惊天霹雳在九煞绝地上空闪烁,似是天地在哀鸣,又似上苍想要凭借雷电将这片绝蜮打破,拯救苍生。
“宁郎!你在哪。”
黑暗中,依稀能听见聂小倩的悲呼声。
困住聂小倩的阵法已经被玄武释放的黑球余威所销毁。
聂小倩在黑暗中胡乱飘荡,想要寻找到宁采臣所在。
可这片绝蜮屏蔽了一切感知,无有上下左右之分,就连时间流逝都感知不到,聂小倩仿若懵懂孤魂一般在黑暗中游荡。
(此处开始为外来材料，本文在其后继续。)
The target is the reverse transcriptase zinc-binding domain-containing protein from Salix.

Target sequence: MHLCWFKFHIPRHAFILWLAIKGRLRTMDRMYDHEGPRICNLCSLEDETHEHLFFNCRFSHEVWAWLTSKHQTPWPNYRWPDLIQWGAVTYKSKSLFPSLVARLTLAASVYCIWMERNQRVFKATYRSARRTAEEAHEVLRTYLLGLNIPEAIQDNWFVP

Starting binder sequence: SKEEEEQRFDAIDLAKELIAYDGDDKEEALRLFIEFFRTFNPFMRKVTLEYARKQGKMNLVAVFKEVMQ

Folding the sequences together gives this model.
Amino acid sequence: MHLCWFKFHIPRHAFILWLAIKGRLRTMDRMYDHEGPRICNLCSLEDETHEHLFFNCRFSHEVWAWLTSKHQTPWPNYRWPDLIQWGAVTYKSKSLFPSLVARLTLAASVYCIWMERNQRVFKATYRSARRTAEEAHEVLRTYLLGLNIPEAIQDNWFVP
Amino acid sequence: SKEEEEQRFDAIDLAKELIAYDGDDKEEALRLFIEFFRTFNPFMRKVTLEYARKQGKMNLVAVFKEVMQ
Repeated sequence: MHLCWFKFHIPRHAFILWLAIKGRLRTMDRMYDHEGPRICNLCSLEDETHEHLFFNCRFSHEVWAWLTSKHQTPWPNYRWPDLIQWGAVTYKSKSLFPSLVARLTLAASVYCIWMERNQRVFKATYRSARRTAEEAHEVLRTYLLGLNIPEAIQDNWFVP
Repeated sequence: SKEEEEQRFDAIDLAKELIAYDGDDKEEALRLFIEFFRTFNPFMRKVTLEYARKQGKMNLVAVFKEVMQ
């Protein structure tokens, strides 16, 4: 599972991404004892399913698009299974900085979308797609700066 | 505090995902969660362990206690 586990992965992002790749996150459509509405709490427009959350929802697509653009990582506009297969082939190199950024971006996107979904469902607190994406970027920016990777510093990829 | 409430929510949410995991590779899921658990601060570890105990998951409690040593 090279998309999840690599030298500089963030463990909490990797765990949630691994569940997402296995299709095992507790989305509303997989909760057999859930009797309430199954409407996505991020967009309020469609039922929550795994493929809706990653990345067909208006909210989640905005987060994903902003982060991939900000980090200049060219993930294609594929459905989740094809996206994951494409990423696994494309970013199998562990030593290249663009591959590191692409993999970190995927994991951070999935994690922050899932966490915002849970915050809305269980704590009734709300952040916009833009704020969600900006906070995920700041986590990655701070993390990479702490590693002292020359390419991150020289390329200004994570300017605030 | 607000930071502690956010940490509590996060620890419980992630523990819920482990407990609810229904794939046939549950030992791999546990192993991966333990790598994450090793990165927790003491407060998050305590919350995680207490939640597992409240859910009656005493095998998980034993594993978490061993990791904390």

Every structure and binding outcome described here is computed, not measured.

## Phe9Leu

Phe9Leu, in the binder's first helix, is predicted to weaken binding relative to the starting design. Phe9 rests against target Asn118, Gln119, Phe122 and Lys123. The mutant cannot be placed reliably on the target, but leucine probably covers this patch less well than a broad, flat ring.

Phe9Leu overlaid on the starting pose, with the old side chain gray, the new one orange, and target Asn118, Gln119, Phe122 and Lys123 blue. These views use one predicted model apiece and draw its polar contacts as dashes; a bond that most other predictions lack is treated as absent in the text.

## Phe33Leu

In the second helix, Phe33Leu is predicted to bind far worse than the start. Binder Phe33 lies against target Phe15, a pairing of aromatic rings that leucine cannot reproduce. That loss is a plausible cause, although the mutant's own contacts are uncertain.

聂小倩不知游荡了多久,似刹那似永恒,绝望渐渐蔓延至心头。
忽然。
“阿弥陀佛。”
随着一声佛号响起,绝蜮中亮起柔和的白光,好似利剑一般撕裂黑暗,让天地重归光明。
只见巨大的深坑中,一袭白衣的宁采臣,长发尽皆脱落,赤足踩在漆黑色的地面,面含笑意双手合十,一步一步朝着聂小倩方向走来。
每踏出一步,漆黑色的地面上便会留下金灿灿的脚印。
脚印上好似附着莫大生机,青草鲜花从脚印中长出,为这片单调的天地涂上希望的颜色。
“稽首三界尊,皈依十方佛。
吾今发宏愿,持诵金刚经。
上报四重恩,下济三途苦。
若有见闻者,悉发菩提心。
尽此一报身,同生极乐国。”
佛音好似晨钟暮鼓般从生灵心头响起,充斥天地的白光似是有了灵性一般将漆黑色的玄武包裹,并渗透进玄武的躯体。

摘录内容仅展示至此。